PNG, an Ohio corporation, entered into a Master Services Agreement (the "MSA") with Pac-West, a California corporation and authorized carrier of local exchange and interexchange telecommunications services within California and other states. (Compl., filed May 11, 2010, ¶¶ 4-6.) Pursuant to the MSA, Pac-West agreed to provide PNG various inbound and outbound interstate and intrastate telecommunications services, including Internet access and services. (Id. ¶ 6.) The rates Pac-West would charge PNG for these services were set forth in rate declarations that were periodically amended under the terms and conditions of the MSA. (Id. ¶¶ 6-7.)
PNG alleges from September 1, 2008 through March 1, 2009, Pac-West charged PNG an amount in excess of the rates dictated by the applicable rate declarations. (Id. ¶ 8.) PNG was unaware of these excess charges until March 2009 and paid the amounts invoiced by Pac-West. (Id. ¶ 9.) As a result, PNG alleges that it overpaid Pac-West by $489,668.74. (Id.) In April 2009, PNG notified Pac-West of the overpayments and requested a reimbursement or credit. (Id. ¶ 11.) Pac-West issued a credit in favor of PNG in the amount of $208,044.81, but refused to reimburse PNG or credit its account for the remainder of the alleged overpayment. (Id. ¶¶ 11-12.)

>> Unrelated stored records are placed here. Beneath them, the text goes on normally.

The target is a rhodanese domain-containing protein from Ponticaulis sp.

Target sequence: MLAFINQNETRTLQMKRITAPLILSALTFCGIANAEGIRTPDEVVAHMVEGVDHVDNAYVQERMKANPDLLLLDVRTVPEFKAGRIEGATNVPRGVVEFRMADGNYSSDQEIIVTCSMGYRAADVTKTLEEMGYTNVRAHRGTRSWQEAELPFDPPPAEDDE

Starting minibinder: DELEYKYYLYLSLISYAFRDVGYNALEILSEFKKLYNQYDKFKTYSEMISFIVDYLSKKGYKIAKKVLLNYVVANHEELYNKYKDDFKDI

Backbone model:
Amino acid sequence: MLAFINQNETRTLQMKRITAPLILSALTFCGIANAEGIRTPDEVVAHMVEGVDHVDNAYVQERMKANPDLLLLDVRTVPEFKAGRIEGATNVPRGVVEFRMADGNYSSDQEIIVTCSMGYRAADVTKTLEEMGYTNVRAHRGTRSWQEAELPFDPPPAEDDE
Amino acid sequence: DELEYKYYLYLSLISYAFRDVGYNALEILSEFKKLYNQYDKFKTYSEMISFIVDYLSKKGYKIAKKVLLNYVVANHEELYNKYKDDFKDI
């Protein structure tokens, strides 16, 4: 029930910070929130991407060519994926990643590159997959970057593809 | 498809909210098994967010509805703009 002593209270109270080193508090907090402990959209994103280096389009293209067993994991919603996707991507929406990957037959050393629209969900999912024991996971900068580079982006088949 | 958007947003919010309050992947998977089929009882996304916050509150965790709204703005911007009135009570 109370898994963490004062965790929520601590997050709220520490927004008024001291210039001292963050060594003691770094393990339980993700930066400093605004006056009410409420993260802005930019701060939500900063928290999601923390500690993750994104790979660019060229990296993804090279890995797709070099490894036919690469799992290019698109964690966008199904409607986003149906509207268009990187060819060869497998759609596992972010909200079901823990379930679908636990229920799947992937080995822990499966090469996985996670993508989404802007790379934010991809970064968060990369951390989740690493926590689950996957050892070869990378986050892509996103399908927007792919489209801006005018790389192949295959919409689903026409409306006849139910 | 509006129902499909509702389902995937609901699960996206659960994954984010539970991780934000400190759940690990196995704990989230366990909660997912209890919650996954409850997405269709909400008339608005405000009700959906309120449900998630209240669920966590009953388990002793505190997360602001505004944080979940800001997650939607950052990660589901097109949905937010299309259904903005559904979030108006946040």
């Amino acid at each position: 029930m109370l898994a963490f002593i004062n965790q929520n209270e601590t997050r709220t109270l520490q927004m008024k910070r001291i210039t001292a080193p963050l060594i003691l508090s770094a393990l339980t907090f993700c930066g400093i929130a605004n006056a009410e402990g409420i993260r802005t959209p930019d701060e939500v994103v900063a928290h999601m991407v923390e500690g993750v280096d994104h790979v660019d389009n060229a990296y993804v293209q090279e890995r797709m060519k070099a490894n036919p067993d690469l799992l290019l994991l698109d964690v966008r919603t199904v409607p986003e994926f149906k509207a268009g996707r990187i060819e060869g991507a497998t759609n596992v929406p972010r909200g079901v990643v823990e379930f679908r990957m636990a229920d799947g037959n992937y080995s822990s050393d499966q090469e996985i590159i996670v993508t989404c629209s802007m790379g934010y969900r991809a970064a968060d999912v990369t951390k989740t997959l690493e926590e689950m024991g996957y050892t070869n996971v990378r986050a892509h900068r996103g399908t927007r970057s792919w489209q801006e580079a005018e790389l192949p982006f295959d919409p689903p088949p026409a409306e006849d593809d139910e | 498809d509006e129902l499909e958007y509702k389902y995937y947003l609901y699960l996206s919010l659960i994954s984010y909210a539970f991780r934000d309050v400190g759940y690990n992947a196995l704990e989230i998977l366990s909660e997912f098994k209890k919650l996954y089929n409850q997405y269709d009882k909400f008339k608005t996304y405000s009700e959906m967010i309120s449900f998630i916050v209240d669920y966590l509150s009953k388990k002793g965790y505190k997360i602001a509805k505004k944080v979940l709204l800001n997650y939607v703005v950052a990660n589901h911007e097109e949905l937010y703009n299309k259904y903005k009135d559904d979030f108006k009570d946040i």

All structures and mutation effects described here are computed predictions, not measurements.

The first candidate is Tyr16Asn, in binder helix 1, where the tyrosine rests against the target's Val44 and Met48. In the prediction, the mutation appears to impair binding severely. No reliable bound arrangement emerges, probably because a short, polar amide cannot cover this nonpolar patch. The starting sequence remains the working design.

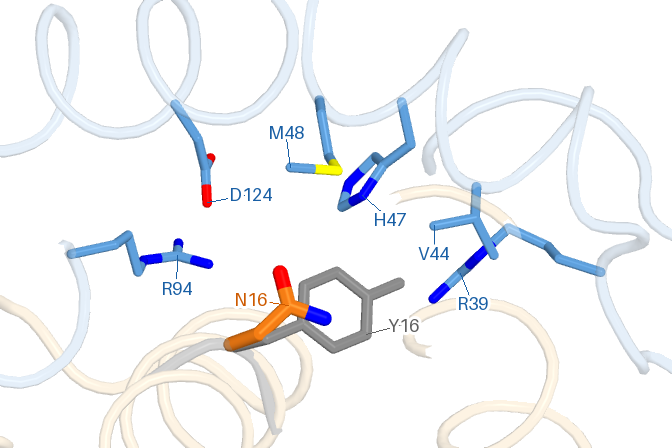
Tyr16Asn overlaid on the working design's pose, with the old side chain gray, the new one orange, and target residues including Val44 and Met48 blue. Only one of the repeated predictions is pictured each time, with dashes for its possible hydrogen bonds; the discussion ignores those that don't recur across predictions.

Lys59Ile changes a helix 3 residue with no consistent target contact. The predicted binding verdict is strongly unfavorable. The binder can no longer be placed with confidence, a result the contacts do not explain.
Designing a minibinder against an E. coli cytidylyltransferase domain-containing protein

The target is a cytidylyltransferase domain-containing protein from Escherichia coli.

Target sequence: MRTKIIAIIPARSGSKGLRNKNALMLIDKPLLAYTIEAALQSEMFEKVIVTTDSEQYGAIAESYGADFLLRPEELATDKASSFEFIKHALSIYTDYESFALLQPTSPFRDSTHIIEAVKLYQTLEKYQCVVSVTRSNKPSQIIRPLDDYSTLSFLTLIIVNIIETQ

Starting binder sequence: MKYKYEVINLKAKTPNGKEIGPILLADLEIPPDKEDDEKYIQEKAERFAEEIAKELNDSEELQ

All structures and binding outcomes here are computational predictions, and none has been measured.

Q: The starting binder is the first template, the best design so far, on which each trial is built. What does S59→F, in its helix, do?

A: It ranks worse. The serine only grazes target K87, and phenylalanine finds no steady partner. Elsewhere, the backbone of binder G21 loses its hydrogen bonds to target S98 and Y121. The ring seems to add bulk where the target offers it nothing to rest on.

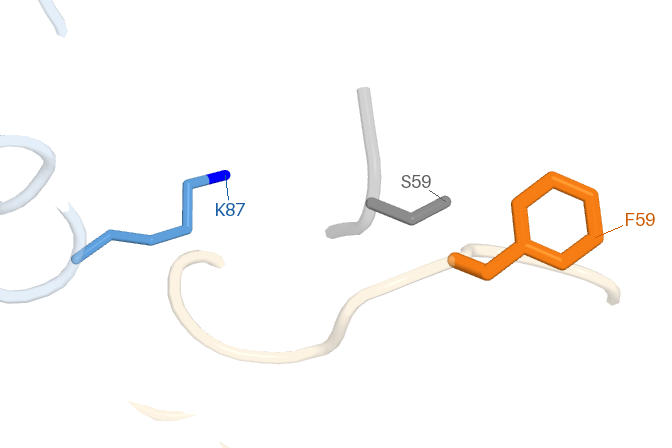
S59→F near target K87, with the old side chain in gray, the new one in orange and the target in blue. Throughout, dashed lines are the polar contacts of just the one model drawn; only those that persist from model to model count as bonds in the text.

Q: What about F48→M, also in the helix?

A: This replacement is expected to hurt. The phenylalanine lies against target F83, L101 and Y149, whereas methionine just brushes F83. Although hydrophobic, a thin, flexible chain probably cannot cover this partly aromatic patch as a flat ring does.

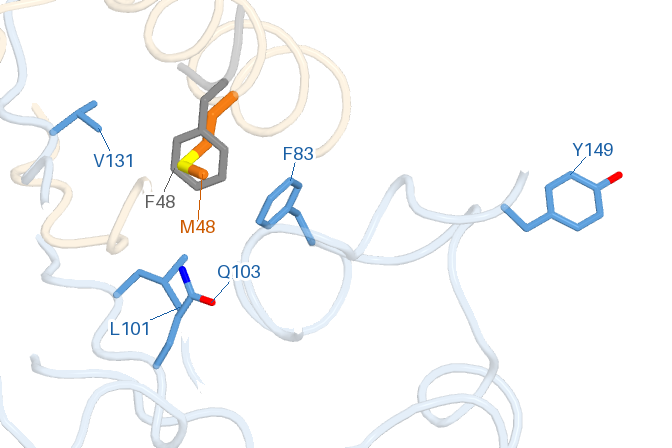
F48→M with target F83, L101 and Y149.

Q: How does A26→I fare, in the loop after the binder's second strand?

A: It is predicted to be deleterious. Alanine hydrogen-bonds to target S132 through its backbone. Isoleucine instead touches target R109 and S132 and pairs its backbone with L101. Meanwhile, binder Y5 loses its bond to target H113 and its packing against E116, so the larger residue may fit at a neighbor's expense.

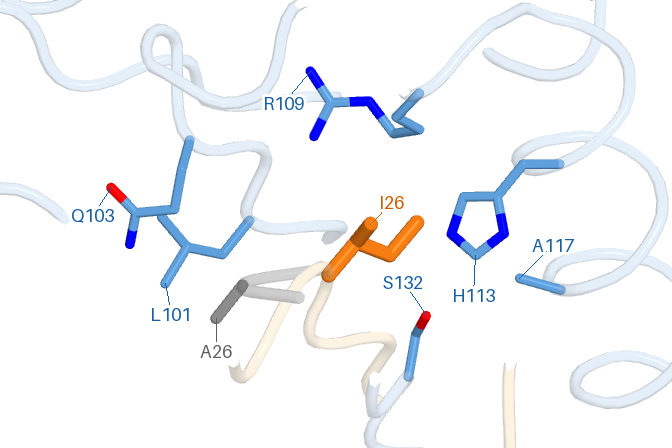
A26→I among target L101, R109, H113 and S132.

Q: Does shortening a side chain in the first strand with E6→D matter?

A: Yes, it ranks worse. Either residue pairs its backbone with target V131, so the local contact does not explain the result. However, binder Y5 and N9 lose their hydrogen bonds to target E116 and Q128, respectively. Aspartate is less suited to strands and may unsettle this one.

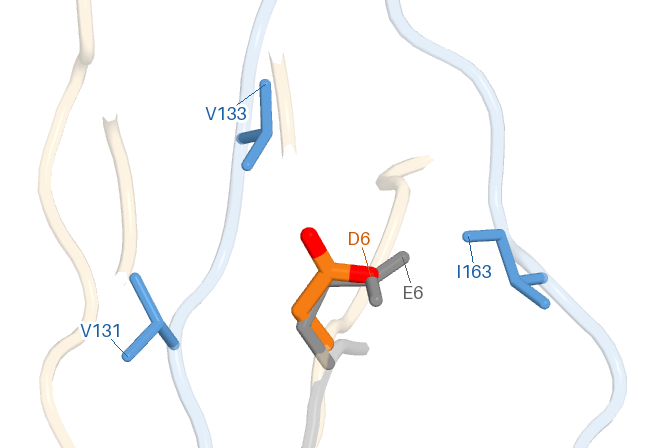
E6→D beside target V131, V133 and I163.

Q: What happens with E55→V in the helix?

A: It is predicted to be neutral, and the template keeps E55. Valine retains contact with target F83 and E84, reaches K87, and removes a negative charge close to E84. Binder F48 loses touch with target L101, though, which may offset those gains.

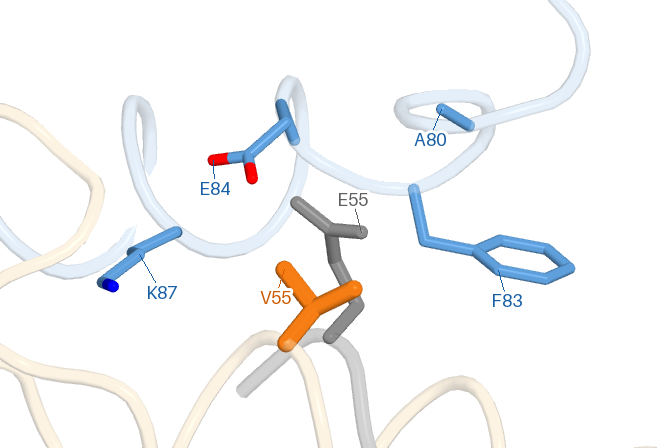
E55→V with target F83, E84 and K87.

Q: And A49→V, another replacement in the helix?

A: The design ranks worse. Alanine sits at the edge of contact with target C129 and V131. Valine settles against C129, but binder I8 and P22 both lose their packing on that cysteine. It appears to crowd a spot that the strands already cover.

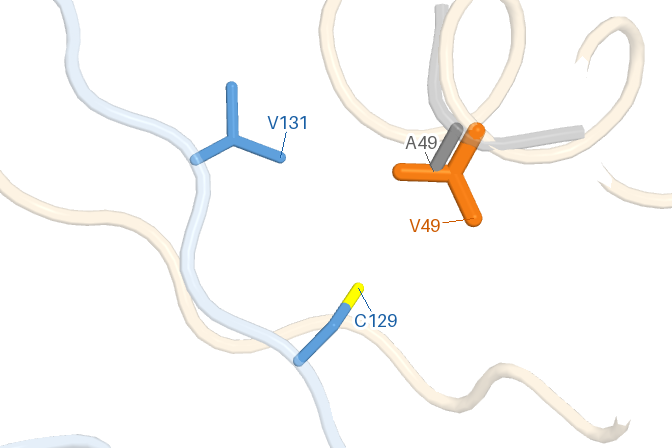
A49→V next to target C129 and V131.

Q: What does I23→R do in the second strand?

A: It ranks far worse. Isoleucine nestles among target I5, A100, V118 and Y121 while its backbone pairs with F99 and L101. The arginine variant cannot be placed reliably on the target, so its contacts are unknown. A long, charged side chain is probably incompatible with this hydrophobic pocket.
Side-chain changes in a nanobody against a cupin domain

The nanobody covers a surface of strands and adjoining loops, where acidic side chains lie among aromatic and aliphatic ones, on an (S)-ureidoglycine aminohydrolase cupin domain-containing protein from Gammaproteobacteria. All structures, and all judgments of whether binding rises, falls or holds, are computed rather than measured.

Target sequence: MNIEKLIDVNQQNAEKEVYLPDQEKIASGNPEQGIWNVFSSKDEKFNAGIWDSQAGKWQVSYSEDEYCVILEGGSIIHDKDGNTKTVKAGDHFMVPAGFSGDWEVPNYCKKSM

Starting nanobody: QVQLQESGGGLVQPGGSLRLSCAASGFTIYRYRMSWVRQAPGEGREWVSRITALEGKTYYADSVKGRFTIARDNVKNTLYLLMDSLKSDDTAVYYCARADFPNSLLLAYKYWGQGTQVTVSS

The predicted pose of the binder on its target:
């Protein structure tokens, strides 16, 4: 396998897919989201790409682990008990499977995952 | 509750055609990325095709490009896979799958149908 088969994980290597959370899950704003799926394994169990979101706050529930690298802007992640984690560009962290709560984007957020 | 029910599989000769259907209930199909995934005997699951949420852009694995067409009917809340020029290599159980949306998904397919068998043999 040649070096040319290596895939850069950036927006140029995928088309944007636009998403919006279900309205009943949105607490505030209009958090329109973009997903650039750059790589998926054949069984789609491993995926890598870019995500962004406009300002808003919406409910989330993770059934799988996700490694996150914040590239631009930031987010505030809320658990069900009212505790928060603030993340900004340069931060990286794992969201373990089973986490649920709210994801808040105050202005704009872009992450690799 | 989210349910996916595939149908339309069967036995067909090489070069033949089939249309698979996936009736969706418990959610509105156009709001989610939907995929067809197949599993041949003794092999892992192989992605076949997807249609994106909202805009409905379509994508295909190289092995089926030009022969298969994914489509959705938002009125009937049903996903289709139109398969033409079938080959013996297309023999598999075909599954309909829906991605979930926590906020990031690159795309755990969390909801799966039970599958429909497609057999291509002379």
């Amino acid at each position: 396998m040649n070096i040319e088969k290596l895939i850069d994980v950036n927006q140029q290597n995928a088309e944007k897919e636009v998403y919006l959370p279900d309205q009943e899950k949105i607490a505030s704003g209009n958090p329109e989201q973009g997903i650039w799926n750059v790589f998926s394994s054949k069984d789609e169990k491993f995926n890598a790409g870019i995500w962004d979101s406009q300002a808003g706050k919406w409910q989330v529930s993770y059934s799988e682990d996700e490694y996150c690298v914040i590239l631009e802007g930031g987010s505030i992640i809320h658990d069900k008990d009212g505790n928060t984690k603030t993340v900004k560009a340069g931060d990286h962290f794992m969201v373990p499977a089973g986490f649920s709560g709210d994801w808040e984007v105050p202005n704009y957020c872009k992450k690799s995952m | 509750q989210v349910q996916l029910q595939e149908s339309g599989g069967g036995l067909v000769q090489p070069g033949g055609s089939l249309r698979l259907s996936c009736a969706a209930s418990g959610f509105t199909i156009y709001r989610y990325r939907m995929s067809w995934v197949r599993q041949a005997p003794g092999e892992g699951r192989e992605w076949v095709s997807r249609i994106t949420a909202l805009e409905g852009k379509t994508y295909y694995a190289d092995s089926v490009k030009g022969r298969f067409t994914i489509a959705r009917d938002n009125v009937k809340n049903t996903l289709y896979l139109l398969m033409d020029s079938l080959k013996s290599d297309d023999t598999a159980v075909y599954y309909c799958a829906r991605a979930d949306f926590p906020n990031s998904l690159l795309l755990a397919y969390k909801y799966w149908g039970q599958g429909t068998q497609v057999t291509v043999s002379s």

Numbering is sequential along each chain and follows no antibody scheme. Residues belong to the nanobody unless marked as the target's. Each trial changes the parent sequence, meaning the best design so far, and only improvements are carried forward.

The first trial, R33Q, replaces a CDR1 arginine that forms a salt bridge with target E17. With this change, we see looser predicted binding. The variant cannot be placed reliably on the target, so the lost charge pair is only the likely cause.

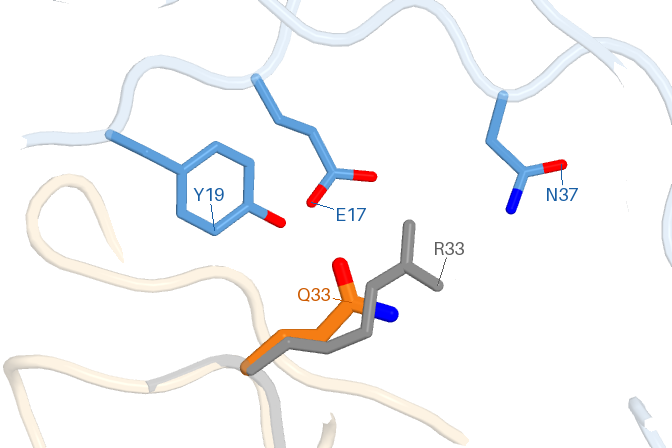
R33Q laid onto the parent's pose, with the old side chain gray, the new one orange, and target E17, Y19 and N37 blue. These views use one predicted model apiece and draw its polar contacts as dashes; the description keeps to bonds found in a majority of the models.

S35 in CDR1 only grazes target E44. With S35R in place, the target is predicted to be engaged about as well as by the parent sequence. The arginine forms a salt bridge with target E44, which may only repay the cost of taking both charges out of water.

PNG filed its complaint on May 11, 2010, asserting seven claims for relief: (1) violation of the Federal Telecommunications Act of 1996, 47 U.S.C. § 151 et seq.; (2) breach of contract; (3) promissory estoppel; (4) unjust enrichment; (5) conversion; (6) common counts--money paid by mistake; and (7) declaratory relief.
I. Judicial Notice
In ruling upon a motion to dismiss, the court may consider matters which may be judicially noticed pursuant to Federal Rule of Evidence 201. See Mir v. Little Co. of Mary Hosp., 844 F.2d 646, 649 (9th Cir. 1988); Isuzu Motors Ltd. v. Consumers Union of U.S., Inc., 12 F. Supp. 2d 1035, 1042 (C.D. Cal. 1998). Rule 201 permits a court to take judicial notice of an adjudicative fact "not subject to reasonable dispute" because the fact is either "(1) generally known within the territorial jurisdiction of the trial court or (2) capable of accurate and ready determination by resort to sources whose accuracy cannot reasonably be questioned." Fed. R. Evid. 201(b). The court can take judicial notice of matters of public record, such as pleadings in another action and records and reports of administrative bodies. See Emrich v. Touche Ross & Co., 846 F.2d 1190, 1198 (9th Cir. 1988).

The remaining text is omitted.